諏訪の四社は一つ括りにすべきでないような対立してきた上社、下社の二勢力を合わせたものだし、歴史は案外と血生臭く下世話なものに思えてしまう。それでも神殿と古木は素晴らしい。
山を降り評判の高い「古畑」を訪ねてみたら休日。そこで隣の「おび川」で4500円の鰻重竹を注文する。梅よりも上を頼んだことなどこれまでないかもしれない。朝御飯を抜いたから値段的には変わらないなどと自分に言い訳をする。

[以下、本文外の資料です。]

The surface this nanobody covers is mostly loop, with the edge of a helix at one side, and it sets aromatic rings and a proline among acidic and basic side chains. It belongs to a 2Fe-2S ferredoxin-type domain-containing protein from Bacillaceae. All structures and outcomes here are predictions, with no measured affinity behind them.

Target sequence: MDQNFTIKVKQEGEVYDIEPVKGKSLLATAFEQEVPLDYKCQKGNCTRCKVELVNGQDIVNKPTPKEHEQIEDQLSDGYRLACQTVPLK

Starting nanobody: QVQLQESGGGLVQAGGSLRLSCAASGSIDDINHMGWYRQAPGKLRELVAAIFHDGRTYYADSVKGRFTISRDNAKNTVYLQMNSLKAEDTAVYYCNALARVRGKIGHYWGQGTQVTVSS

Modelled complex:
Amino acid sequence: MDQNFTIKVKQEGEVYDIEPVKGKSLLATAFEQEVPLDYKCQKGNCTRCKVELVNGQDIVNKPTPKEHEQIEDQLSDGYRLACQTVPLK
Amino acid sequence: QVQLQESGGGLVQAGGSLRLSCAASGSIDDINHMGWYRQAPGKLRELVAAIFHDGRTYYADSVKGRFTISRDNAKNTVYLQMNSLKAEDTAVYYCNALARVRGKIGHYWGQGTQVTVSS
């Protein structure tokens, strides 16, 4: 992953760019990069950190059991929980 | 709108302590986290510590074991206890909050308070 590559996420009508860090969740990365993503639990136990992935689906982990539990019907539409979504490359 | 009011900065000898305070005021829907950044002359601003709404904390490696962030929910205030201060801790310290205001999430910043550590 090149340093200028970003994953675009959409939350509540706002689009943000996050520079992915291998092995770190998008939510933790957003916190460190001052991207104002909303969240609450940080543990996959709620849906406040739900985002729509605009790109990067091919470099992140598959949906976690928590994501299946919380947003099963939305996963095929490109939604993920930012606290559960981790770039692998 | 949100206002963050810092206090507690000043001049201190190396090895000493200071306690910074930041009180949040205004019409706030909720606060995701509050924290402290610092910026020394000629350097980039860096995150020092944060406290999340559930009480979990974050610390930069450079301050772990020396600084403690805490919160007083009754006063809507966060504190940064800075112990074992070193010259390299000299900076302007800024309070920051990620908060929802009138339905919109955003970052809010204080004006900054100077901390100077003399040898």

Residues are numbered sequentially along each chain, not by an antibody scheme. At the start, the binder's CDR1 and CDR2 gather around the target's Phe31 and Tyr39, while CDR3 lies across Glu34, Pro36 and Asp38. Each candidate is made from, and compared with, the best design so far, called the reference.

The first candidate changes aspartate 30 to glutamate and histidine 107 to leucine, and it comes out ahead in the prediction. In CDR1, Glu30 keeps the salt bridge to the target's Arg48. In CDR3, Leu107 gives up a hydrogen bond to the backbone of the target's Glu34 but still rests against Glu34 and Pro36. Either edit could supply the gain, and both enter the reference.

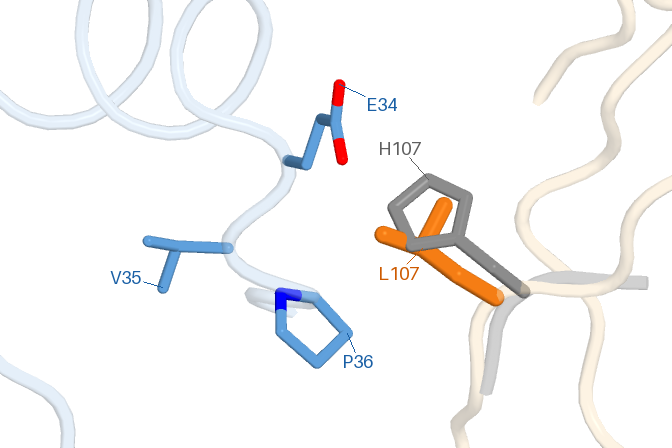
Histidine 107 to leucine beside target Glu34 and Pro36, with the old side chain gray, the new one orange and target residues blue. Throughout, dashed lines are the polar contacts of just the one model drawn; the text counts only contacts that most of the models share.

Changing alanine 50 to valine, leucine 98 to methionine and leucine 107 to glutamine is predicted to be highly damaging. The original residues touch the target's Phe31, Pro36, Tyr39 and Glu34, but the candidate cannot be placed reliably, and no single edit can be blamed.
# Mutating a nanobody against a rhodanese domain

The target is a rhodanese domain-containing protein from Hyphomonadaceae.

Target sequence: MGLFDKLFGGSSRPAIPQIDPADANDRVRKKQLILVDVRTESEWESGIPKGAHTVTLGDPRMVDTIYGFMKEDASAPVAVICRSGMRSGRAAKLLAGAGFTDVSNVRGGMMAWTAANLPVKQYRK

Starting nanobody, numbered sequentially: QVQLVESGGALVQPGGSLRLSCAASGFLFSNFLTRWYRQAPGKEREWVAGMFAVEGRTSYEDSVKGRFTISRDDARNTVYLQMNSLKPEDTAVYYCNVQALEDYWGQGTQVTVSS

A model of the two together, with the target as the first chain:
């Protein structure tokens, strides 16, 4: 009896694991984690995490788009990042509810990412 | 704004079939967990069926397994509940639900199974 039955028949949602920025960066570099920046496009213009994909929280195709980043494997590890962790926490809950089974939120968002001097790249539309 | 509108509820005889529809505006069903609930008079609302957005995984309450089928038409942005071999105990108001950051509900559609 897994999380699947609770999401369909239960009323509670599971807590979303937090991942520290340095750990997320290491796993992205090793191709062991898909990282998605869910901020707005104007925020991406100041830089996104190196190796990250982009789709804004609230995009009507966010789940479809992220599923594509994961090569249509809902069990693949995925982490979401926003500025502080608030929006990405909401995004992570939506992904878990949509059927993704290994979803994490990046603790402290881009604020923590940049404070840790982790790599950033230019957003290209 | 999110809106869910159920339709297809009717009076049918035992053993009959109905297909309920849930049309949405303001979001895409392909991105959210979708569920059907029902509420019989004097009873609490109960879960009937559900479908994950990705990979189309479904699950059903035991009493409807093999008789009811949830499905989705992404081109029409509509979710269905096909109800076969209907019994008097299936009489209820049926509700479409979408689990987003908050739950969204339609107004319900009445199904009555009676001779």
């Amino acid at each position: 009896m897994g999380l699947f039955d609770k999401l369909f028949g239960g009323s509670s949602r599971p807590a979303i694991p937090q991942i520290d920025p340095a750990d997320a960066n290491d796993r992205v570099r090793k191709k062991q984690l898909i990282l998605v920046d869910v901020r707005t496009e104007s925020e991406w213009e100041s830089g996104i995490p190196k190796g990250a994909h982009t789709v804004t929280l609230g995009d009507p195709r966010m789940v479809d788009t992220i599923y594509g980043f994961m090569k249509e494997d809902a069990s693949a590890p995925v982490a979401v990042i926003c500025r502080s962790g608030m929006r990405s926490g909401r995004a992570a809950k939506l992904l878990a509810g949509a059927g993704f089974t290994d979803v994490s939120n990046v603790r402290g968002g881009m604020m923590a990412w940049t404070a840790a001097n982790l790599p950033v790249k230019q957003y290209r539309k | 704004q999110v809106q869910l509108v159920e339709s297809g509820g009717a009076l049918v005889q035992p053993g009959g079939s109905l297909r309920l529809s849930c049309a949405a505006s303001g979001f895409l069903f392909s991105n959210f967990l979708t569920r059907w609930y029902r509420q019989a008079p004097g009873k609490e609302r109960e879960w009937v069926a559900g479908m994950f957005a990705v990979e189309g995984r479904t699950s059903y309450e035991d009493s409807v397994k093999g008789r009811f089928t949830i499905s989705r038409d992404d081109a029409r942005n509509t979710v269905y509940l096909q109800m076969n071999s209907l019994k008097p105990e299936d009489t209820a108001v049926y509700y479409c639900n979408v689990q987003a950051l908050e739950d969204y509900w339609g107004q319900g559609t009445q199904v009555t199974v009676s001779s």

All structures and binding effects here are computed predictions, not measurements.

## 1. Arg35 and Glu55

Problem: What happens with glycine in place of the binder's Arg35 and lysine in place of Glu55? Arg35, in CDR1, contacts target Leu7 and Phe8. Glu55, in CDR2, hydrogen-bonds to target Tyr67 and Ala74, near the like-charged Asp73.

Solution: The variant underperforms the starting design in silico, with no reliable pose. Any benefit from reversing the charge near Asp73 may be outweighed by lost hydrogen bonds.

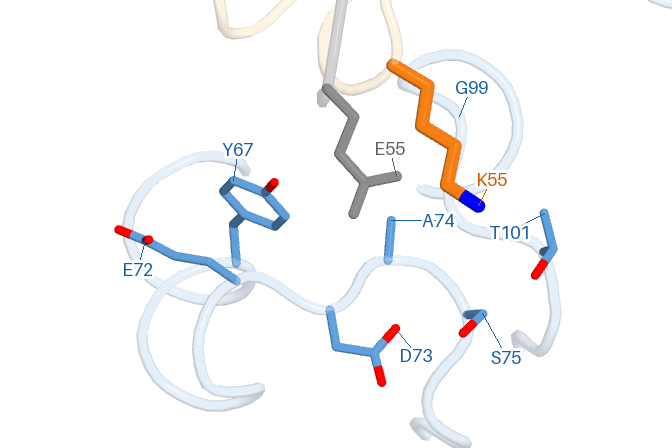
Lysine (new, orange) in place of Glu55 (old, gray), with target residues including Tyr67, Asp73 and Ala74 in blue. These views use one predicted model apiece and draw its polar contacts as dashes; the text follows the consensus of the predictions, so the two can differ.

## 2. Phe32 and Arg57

このツヤと照り。食べてる間、いや、人生も悪くないと思う。
「竹」にもなると下段にも鰻が入る二層式なのですね。初めて見る世界。シンガポールのモスバーガーに鰻ライスバーガーというものがあったけれどもあれはご飯が鰻を挟んでいた。ご飯が鰻に挟まれている状態はどう表現すべきなのか。
残念ながら2日目は何かと不発なようで酒蔵巡りはどこも試飲や蔵見学を休止中とのこと。蔵に来た意味がなくなってしまった。
店の人も申し訳無さそうに対応してくださるが本当に気の毒なのは酒蔵さんだ。開催されていれば私も1800円の飲み比べ手形のようなものを買って飲み歩いただろうし、どれか気に入ったものの4合瓶を少なくとも買って帰ったと思う。しかし試飲できずどれが好みかもわからなかったので買わずに帰ってしまった。悪いのはコロナ。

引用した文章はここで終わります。